## Problem description
Return all entries word for word, but drop any images.

--- Provided data ---

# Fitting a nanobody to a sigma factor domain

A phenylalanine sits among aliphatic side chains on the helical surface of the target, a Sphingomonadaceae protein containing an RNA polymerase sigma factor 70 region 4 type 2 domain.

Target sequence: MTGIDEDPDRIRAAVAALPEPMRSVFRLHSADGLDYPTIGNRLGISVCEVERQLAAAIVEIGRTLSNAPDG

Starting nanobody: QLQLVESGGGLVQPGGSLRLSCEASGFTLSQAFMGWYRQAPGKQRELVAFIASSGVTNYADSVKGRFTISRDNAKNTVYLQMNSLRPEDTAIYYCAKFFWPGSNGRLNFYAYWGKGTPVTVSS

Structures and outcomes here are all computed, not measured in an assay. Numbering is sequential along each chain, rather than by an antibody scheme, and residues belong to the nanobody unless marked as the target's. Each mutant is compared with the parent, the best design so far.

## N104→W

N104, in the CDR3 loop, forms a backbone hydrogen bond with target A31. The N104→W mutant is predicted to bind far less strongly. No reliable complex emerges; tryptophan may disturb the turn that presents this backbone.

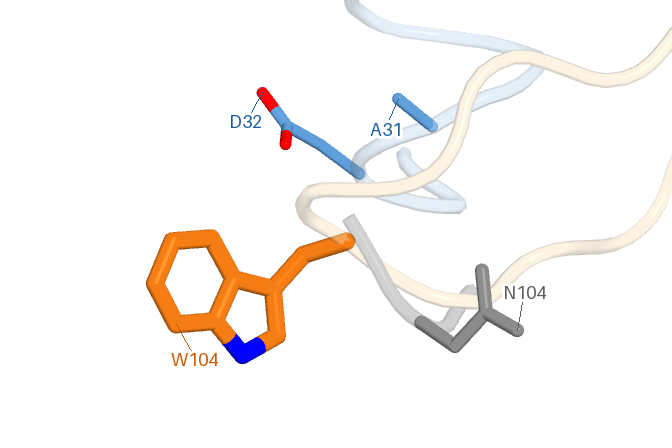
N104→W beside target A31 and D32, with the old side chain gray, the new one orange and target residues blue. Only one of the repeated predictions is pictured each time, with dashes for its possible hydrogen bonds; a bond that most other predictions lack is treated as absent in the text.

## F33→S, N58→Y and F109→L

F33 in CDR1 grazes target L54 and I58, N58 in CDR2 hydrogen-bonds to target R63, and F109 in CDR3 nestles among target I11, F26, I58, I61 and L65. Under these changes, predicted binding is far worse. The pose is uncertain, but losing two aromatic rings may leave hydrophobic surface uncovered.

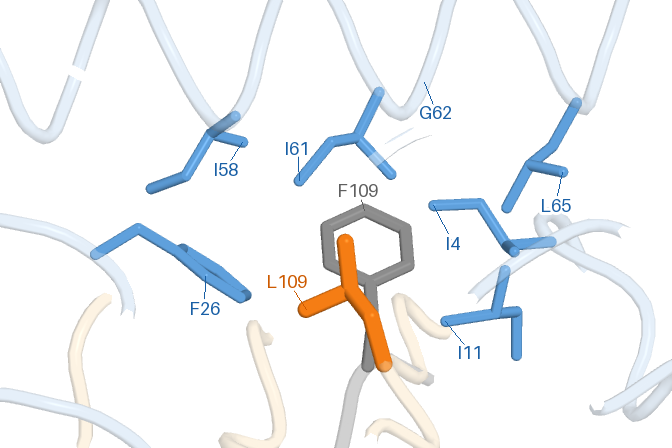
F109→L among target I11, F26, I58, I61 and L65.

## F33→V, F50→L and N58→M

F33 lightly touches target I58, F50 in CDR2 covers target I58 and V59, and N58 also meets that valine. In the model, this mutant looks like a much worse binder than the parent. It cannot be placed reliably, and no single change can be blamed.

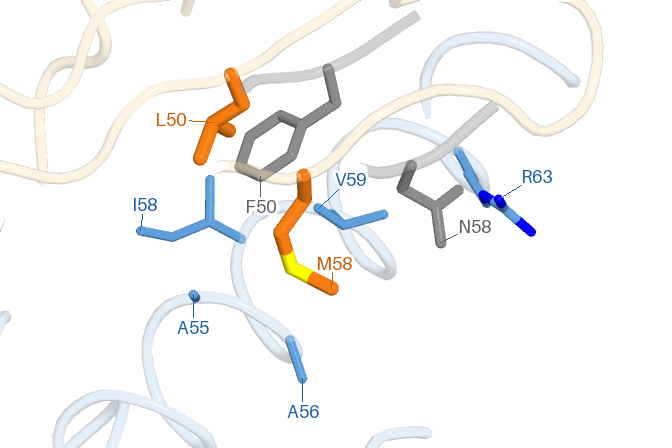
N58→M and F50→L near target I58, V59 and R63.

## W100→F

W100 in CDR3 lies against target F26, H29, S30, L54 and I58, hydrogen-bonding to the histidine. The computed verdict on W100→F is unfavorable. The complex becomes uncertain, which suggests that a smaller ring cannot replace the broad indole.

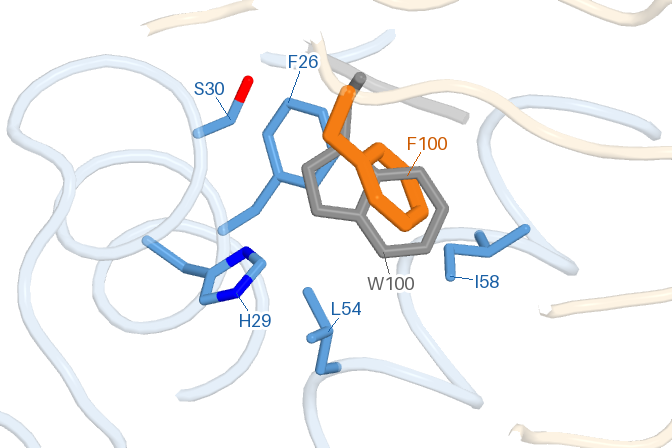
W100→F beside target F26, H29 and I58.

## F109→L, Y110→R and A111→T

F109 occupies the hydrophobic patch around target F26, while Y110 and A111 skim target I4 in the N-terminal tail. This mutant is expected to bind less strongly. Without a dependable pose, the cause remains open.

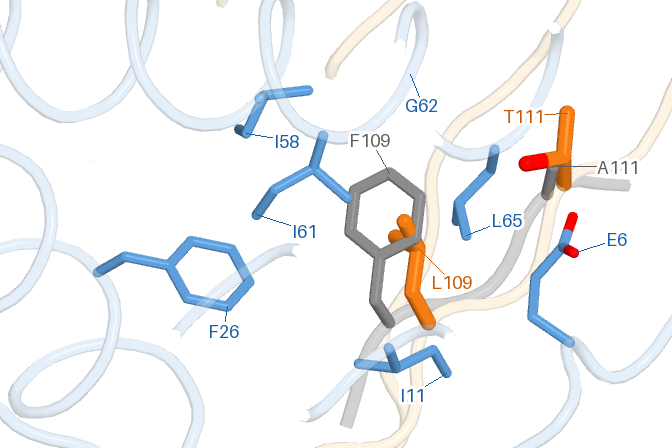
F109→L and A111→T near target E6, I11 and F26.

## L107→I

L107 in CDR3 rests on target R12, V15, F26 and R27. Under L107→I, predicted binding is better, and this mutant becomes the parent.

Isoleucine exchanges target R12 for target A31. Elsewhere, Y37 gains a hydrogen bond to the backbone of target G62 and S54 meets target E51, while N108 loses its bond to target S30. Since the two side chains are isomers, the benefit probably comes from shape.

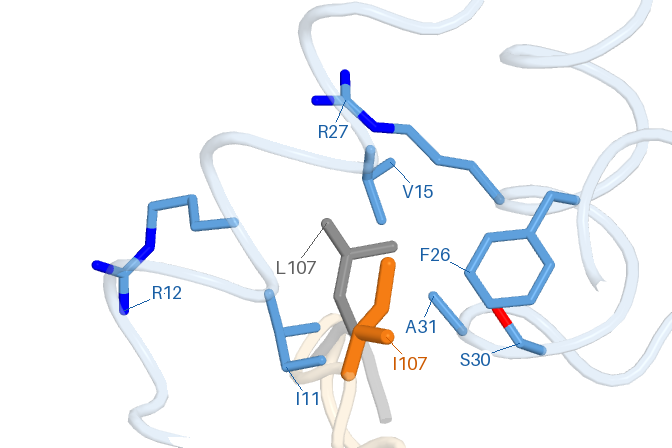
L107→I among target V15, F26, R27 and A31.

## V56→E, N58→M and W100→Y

---

## Task answer
# Fitting a nanobody to a sigma factor domain

A phenylalanine sits among aliphatic side chains on the helical surface of the target, a Sphingomonadaceae protein containing an RNA polymerase sigma factor 70 region 4 type 2 domain.

Target sequence: MTGIDEDPDRIRAAVAALPEPMRSVFRLHSADGLDYPTIGNRLGISVCEVERQLAAAIVEIGRTLSNAPDG

Starting nanobody: QLQLVESGGGLVQPGGSLRLSCEASGFTLSQAFMGWYRQAPGKQRELVAFIASSGVTNYADSVKGRFTISRDNAKNTVYLQMNSLRPEDTAIYYCAKFFWPGSNGRLNFYAYWGKGTPVTVSS

Structures and outcomes here are all computed, not measured in an assay. Numbering is sequential along each chain, rather than by an antibody scheme, and residues belong to the nanobody unless marked as the target's. Each mutant is compared with the parent, the best design so far.

## N104→W

N104, in the CDR3 loop, forms a backbone hydrogen bond with target A31. The N104→W mutant is predicted to bind far less strongly. No reliable complex emerges; tryptophan may disturb the turn that presents this backbone.

N104→W beside target A31 and D32, with the old side chain gray, the new one orange and target residues blue. Only one of the repeated predictions is pictured each time, with dashes for its possible hydrogen bonds; a bond that most other predictions lack is treated as absent in the text.

## F33→S, N58→Y and F109→L

F33 in CDR1 grazes target L54 and I58, N58 in CDR2 hydrogen-bonds to target R63, and F109 in CDR3 nestles among target I11, F26, I58, I61 and L65. Under these changes, predicted binding is far worse. The pose is uncertain, but losing two aromatic rings may leave hydrophobic surface uncovered.

F109→L among target I11, F26, I58, I61 and L65.

## F33→V, F50→L and N58→M

F33 lightly touches target I58, F50 in CDR2 covers target I58 and V59, and N58 also meets that valine. In the model, this mutant looks like a much worse binder than the parent. It cannot be placed reliably, and no single change can be blamed.

N58→M and F50→L near target I58, V59 and R63.

## W100→F

W100 in CDR3 lies against target F26, H29, S30, L54 and I58, hydrogen-bonding to the histidine. The computed verdict on W100→F is unfavorable. The complex becomes uncertain, which suggests that a smaller ring cannot replace the broad indole.

W100→F beside target F26, H29 and I58.

## F109→L, Y110→R and A111→T

F109 occupies the hydrophobic patch around target F26, while Y110 and A111 skim target I4 in the N-terminal tail. This mutant is expected to bind less strongly. Without a dependable pose, the cause remains open.

F109→L and A111→T near target E6, I11 and F26.

## L107→I

L107 in CDR3 rests on target R12, V15, F26 and R27. Under L107→I, predicted binding is better, and this mutant becomes the parent.

Isoleucine exchanges target R12 for target A31. Elsewhere, Y37 gains a hydrogen bond to the backbone of target G62 and S54 meets target E51, while N108 loses its bond to target S30. Since the two side chains are isomers, the benefit probably comes from shape.

L107→I among target V15, F26, R27 and A31.

## V56→E, N58→M and W100→Y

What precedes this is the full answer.